將滄海歸交到莫稻手上的時候,歐陽澤來隱約覺得自己鑄了個大錯。


    但眼前的少年一襲黑衣,眼神溫和,頭發柔順地披在肩頭,讓人完全看不出他剛剛擊敗了這座江湖的第一刀客。


    歐陽澤來隱隱又覺得,自己或許也沒有錯得那麽離譜。


    “多謝先生。”莫稻禮貌地點了下頭。


    歐陽澤來搖頭以示無妨,不緊不慢道:“韓家主與胡不喜均已離場,這雄刀百會本來應該決出的天下第一刀,該由我來宣布他們中的一人。不過你既然擊敗了胡不喜,這把刀和這天下第一的名號,按理說都是你的。”


    莫稻連忙擺首道:“不必了,莫稻也自知這名號來得勝之不武。

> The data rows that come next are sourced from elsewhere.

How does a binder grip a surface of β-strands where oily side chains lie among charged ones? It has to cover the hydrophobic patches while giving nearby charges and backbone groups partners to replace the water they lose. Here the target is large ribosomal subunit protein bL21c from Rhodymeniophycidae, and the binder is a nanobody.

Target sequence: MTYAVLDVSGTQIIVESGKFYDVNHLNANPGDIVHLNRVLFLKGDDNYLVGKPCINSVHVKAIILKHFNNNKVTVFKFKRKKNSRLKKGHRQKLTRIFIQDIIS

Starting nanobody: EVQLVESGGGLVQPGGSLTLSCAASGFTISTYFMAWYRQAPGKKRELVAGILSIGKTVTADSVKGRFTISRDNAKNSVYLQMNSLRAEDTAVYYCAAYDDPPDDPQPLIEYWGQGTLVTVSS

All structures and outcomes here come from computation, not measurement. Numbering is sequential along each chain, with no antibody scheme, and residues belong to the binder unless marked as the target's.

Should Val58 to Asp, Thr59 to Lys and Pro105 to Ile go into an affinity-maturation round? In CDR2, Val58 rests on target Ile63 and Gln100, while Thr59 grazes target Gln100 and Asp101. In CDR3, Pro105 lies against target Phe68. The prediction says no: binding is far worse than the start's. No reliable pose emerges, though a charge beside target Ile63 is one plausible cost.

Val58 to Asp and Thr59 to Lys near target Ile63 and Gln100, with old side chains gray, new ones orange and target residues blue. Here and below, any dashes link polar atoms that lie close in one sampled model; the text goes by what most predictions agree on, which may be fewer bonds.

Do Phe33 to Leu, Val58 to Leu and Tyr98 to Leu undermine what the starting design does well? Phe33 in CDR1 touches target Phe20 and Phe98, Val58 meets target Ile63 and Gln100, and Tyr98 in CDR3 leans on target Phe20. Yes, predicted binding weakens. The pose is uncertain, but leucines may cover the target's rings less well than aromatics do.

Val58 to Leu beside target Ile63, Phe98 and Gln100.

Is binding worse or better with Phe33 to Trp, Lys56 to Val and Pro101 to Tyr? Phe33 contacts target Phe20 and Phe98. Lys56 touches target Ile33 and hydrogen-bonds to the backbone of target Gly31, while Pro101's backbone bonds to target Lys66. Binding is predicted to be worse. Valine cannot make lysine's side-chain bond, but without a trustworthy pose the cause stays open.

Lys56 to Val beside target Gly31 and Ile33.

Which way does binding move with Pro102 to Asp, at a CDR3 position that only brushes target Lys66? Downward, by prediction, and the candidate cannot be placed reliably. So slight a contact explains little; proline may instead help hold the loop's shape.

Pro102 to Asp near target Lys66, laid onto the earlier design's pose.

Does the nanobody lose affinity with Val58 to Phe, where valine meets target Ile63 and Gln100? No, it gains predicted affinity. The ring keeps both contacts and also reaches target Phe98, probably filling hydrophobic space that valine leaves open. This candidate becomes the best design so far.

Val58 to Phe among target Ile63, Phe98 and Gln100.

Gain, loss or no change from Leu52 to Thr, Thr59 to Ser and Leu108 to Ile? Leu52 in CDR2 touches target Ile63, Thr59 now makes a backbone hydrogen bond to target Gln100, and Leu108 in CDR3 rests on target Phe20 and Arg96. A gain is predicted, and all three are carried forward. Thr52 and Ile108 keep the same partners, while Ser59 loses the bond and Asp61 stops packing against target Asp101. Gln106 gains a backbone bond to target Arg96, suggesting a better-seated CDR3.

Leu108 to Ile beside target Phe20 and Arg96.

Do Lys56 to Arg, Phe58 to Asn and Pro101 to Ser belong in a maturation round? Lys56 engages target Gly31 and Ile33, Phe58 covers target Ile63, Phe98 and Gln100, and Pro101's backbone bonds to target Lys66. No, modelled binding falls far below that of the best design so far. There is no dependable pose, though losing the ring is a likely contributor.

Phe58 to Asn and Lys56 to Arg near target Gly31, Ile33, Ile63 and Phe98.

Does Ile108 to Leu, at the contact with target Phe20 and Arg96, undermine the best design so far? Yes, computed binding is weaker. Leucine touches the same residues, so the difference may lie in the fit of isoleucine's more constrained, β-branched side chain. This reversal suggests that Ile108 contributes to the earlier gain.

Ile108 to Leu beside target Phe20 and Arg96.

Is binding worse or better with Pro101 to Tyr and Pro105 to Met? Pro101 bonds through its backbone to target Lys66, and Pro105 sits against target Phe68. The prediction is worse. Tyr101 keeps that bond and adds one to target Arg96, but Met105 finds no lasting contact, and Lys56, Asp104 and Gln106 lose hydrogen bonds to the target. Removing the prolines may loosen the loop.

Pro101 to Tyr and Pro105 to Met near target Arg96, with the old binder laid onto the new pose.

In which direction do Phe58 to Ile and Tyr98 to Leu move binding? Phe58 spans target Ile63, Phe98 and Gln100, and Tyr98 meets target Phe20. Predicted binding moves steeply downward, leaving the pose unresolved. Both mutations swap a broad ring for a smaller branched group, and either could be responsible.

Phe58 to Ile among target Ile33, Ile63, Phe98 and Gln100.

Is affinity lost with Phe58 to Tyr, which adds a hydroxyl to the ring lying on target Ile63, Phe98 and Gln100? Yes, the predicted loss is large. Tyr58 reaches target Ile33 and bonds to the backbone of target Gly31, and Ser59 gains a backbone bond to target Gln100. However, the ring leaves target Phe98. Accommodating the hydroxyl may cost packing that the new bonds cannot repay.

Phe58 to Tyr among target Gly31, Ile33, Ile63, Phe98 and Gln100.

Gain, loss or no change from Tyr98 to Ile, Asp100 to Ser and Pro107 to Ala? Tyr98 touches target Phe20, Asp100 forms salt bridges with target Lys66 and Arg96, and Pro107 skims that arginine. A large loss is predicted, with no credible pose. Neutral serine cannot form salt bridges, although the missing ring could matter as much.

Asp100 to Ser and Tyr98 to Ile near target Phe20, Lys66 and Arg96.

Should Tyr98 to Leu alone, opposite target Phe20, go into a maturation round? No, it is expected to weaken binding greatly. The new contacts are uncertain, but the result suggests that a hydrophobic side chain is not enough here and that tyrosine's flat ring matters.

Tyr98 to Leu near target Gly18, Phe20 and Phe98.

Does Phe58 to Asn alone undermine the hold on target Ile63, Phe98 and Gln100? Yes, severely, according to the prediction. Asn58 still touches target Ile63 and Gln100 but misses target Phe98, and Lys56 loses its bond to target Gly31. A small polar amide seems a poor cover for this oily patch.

”


    “饒是如此,卻仍要拿這柄滄海歸?”


    莫稻認真地點了點頭。


    “唯獨這把刀不能讓給別人。柳家的七把家傳寶刀,莫稻勢在必得。”


    歐陽澤來笑了笑。


    “我知道了,拿去吧。等你離開,這屆雄刀百會便算落幕了。雖然比預計的晚了那麽一點兒。”


    莫稻將滄海歸束好背在身上,再拜而去。


    暖陽之下,離去的少年比來時背上多了一把刀,除此之外,別無二致。


    歐陽澤來一人草草替這場大會收了場,說完謝幕詞,台下看客們便少去一大半。


    此後又是少不得要指揮擂台的拆除,與那些留下來想要尋覓一絲入居門下的刀客們寒暄一番。所幸韓闊雖走,韓家的下人卻留了下來,歐陽澤來身上的擔子倒也不是太重。


    身為一品高手,歐陽澤來別的說不上精通,倒是把混在人群之中不引人注目的本事練到了爐火純青。這散場的看客還沒走完,他倒先從繁雜事務中脫開了身子。

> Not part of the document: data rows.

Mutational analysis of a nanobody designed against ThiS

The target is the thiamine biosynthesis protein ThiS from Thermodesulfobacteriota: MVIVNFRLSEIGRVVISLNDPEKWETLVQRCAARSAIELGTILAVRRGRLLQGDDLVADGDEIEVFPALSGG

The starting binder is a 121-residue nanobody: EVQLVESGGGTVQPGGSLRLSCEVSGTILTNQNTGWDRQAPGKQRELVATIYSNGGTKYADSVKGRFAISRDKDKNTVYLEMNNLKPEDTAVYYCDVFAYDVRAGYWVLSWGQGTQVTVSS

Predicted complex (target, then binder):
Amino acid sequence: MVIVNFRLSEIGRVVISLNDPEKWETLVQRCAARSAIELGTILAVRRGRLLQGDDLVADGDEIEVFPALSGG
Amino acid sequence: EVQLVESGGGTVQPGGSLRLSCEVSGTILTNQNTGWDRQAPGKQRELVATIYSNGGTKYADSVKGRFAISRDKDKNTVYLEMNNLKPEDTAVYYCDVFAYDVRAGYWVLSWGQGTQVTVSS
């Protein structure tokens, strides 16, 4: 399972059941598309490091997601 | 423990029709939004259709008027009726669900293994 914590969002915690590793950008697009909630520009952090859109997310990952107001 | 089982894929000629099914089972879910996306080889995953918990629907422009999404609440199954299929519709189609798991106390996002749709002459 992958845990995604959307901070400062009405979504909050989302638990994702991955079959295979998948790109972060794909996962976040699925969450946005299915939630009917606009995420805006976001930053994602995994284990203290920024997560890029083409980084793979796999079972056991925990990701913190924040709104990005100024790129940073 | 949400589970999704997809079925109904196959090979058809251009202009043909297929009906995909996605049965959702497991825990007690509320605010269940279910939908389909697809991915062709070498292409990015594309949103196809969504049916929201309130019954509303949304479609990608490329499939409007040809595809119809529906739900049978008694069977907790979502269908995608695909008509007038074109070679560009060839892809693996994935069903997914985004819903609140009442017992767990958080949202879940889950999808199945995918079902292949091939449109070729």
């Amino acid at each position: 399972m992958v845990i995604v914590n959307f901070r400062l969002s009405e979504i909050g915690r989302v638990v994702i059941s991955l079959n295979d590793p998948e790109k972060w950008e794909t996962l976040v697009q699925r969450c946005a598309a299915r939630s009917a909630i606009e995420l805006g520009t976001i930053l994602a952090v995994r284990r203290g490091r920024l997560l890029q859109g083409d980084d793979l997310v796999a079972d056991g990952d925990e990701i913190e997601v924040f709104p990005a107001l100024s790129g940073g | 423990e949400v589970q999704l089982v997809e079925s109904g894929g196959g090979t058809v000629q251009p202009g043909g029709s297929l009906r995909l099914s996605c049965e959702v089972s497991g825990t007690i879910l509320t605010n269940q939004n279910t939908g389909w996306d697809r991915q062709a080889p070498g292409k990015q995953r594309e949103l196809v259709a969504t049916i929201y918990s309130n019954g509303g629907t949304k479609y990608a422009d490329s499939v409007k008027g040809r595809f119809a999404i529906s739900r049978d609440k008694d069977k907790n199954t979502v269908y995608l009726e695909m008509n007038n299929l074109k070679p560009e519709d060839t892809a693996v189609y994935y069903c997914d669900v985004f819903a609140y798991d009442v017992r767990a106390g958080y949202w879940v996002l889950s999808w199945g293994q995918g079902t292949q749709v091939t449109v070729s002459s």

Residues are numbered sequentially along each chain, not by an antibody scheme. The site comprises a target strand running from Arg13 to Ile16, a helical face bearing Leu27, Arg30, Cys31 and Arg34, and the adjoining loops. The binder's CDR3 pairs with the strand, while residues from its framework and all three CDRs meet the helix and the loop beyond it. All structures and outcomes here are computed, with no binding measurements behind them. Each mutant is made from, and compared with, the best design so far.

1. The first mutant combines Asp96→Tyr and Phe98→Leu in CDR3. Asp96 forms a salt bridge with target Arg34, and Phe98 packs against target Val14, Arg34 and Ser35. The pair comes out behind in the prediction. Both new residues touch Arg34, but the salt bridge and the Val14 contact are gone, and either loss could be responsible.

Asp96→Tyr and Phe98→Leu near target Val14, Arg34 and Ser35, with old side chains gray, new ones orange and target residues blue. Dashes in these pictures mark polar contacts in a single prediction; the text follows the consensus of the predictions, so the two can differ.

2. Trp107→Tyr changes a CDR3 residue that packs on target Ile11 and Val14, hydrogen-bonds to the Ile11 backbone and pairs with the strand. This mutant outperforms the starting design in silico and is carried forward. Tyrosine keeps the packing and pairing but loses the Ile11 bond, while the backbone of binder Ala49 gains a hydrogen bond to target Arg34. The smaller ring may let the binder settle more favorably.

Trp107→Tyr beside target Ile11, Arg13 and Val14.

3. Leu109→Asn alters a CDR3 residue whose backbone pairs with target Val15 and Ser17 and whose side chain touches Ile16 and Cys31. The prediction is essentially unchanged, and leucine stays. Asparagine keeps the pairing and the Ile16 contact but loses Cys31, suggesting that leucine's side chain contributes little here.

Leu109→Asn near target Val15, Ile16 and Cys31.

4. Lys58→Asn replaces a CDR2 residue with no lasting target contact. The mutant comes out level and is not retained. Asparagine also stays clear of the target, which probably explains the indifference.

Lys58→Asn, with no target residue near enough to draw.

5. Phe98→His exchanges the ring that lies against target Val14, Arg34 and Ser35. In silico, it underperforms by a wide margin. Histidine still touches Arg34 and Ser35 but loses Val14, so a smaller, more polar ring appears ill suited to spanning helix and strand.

    又迴到懷星閣後頭的那座烏篷巷,諸南盞正雙手交握身前,靜候其間。


    方一打照麵,諸南盞便道:“你我都猜錯了,真是有點可惜。”


    “算不上吧。”歐陽澤來躊躇道,“那個莫稻,年紀輕輕,境界卻高得可怕,不像是真龍。”


    “我也沒有說他是真龍。”諸南盞轉過身,“從下注到現在,胡不喜和趙無安,我都已各測過了兩次。”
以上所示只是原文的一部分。